PCR based methods are the most sensitive and specific methods for rapid and accurate subtyping of influenza A viruses (Schweiger et al., 2001; Lee et al., 2001; Hindiyeh et al., 2005). However, most of the methods which are available for NA typing have been standardized to amplify only a short region of the NA gene. Full length sequence of NA gene is important as this allows not only the NA-typing but can also be useful for further studies such as phylogenetic analysis or mutational analysis for antiviral resistance.

The purpose of this study was to develop a specific and sensitive RT-PCR method for full length amplification of NA genes from all nine subtypes of influenza A viruses. To do this,, the NA gene was amplified in short overlapping fragments (about 500 bp long) using subtype specific primers and then these fragments were aligned together to generate full length sequence. This approach is preferred over direct sequencing because it not only allows subtyping, but also generates accurate sequences that can be used for phylogenetic analysis or mutational analysis. So far there has been only one published report (Obenauer et al., 2006) on the use of this approach for full length amplification of NA gene from all subtypes. However, in this study more than 200 sets of NA primers were used for full length sequencing of NA gene from all subtypes of AIV whereas in the present study, only five sets of primers per subtype (except for N9 for which 6 sets of primers were used) were used to achieve full length sequencing of NA gene with high accuracy. Another advantage of this method is that the same reaction conditions can be used for all RT-PCRs.

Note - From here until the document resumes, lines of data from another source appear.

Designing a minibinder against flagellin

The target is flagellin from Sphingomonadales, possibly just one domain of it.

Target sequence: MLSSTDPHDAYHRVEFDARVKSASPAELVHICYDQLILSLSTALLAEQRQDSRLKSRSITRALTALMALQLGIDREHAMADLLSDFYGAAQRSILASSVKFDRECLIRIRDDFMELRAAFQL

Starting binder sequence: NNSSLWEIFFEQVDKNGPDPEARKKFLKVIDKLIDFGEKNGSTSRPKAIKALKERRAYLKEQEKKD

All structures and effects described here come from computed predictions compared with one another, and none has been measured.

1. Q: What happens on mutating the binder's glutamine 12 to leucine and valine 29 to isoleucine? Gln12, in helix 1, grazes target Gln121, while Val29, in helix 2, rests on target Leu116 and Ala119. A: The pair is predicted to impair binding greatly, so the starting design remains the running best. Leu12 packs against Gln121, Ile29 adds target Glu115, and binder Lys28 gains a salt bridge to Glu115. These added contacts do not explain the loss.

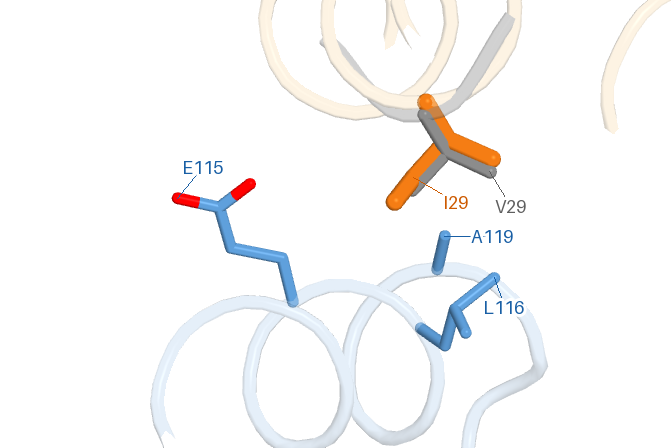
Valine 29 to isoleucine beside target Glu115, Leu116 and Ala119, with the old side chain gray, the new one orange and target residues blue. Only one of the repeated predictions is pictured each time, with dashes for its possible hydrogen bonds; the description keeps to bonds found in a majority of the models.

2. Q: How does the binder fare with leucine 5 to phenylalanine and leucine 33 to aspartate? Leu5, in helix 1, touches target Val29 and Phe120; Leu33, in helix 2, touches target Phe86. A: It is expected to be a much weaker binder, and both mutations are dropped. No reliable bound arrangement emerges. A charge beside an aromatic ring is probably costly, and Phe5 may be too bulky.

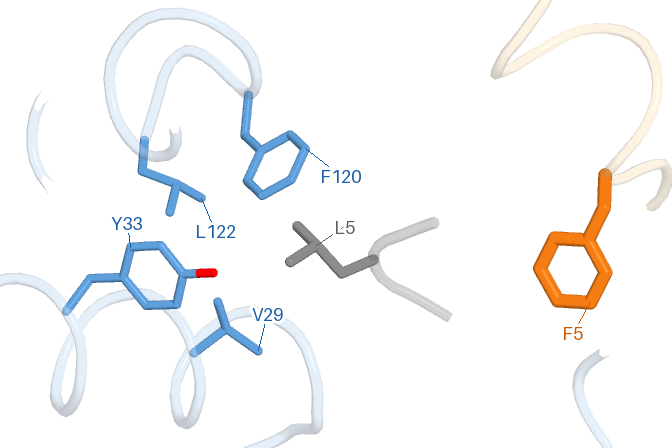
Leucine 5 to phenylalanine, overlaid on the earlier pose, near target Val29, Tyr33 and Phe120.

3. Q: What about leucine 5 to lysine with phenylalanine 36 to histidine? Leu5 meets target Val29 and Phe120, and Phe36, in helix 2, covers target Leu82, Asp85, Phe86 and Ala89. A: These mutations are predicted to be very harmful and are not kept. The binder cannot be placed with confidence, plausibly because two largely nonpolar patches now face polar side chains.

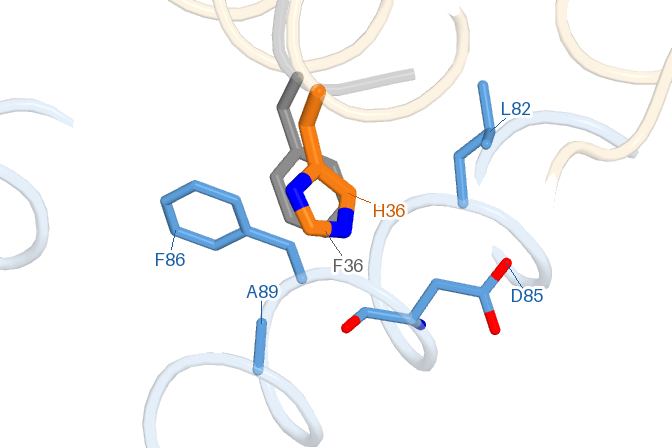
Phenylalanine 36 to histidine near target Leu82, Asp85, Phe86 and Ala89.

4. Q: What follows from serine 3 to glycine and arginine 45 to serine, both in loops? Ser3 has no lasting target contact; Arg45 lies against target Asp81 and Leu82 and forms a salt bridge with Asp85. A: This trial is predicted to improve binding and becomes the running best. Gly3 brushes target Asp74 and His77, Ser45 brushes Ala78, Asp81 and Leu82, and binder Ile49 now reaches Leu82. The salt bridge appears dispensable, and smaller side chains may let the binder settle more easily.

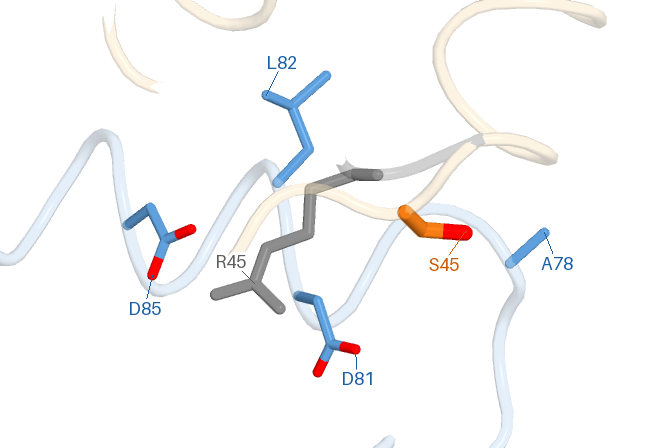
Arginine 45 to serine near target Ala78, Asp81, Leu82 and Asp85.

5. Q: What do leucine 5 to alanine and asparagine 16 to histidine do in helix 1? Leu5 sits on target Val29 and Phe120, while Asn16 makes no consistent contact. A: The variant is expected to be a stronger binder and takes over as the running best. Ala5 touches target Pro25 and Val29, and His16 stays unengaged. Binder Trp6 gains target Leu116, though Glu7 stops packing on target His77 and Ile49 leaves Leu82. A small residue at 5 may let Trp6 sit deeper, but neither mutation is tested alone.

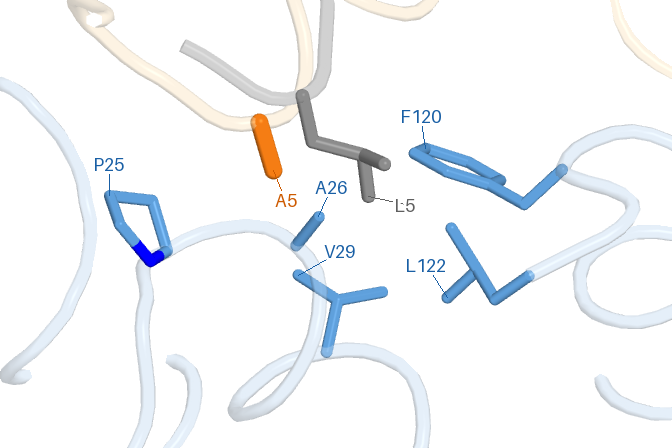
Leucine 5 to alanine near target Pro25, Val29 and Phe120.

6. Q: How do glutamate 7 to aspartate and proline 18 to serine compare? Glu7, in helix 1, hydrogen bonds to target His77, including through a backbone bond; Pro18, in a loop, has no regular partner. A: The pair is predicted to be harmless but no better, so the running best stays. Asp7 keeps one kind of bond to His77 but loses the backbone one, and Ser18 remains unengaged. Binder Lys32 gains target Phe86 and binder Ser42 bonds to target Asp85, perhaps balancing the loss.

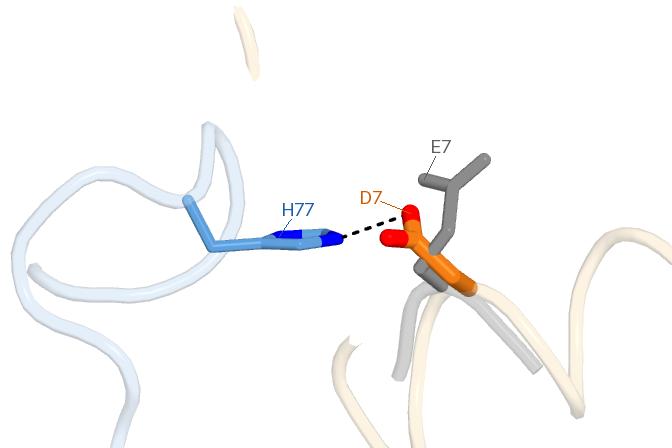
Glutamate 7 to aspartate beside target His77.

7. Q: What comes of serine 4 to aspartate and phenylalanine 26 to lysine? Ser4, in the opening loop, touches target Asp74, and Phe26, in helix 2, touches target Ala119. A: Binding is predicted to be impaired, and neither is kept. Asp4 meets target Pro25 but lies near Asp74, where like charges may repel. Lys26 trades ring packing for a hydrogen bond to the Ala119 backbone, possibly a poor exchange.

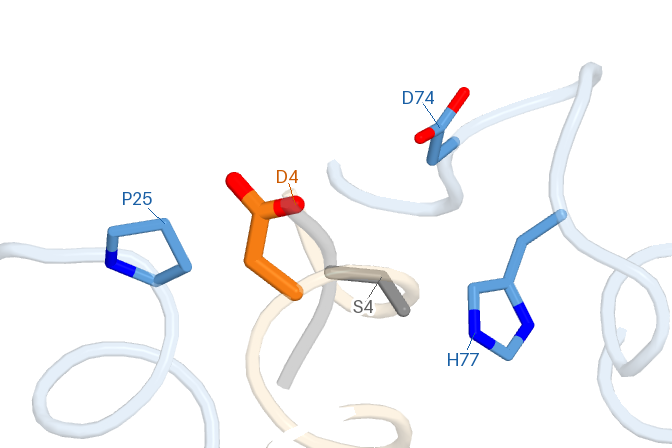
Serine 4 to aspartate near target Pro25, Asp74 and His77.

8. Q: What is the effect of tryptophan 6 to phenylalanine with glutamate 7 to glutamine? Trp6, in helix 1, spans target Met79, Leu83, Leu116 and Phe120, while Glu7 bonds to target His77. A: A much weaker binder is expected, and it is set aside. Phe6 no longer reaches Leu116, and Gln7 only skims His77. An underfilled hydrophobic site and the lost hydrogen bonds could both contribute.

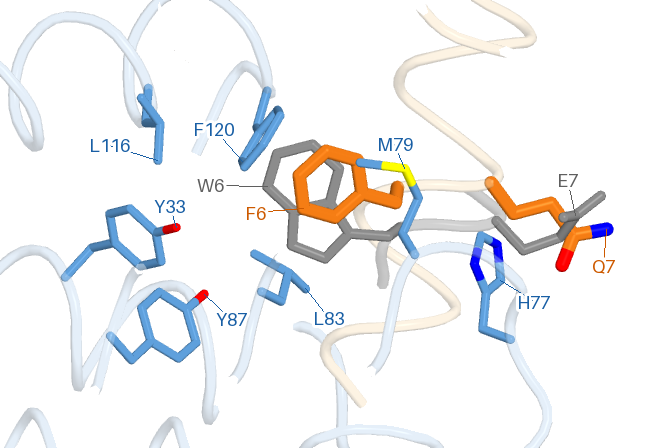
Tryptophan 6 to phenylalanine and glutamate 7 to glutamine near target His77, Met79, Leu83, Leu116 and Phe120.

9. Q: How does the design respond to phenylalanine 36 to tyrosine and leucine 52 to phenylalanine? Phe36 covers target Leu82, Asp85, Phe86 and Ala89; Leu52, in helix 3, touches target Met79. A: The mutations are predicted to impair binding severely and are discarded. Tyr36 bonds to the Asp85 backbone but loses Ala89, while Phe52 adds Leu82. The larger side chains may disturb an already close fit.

This method was found to be highly specific (100%) and useful to amplify NA gene from all nine reference strains and 200 field isolates of avian origin. This is in contrast to RT-PCR methods developed by other workers. For example, Alvarez et al. (2008) reported a touchdown one step RT-PCR method using a universal primer set for detecting all 9 NA subtypes with 97% sensitivity, however, the amplicon size obtained was 253 bp. Qiu et al. (2009) used subtype specific primers for NA subtyping with 97.3% sensitivity and 91.1% specificity. The method developed in this study can also amplify NA genes from SIV and human influenza isolates indicating the universal suitability of this method.

Although we did not test this method for amplification of NA gene for the detection of influenza viruses directly from field samples, we believe that this method may be able to do so depending upon concentration of the virus present in the sample.This PCR method for NA subtyping along with HA-subtyping (Hoffmann et al., 2001) can be used for subtyping of influenza A virusesas well as to obtain information on the evolution and any changes (mutations) in the NA gene, which is important to ascertain any changes in antiviral susceptibility of influenza A viruses and emergence of new subtypes.

Acknowledgements

This work was funded in whole or in part with federal funds from the National Institute of Allergy and Infectious Diseases, National Institutes of Health, Department of Health and Human Services, under Contract No. HHSN266200700007C. Its contents are solely the responsibility of the authors and do not necessarily represent the official views of the NIH. We thank Brundaban Panigrahy and Chinta Lamichhane for providing influenza viruses.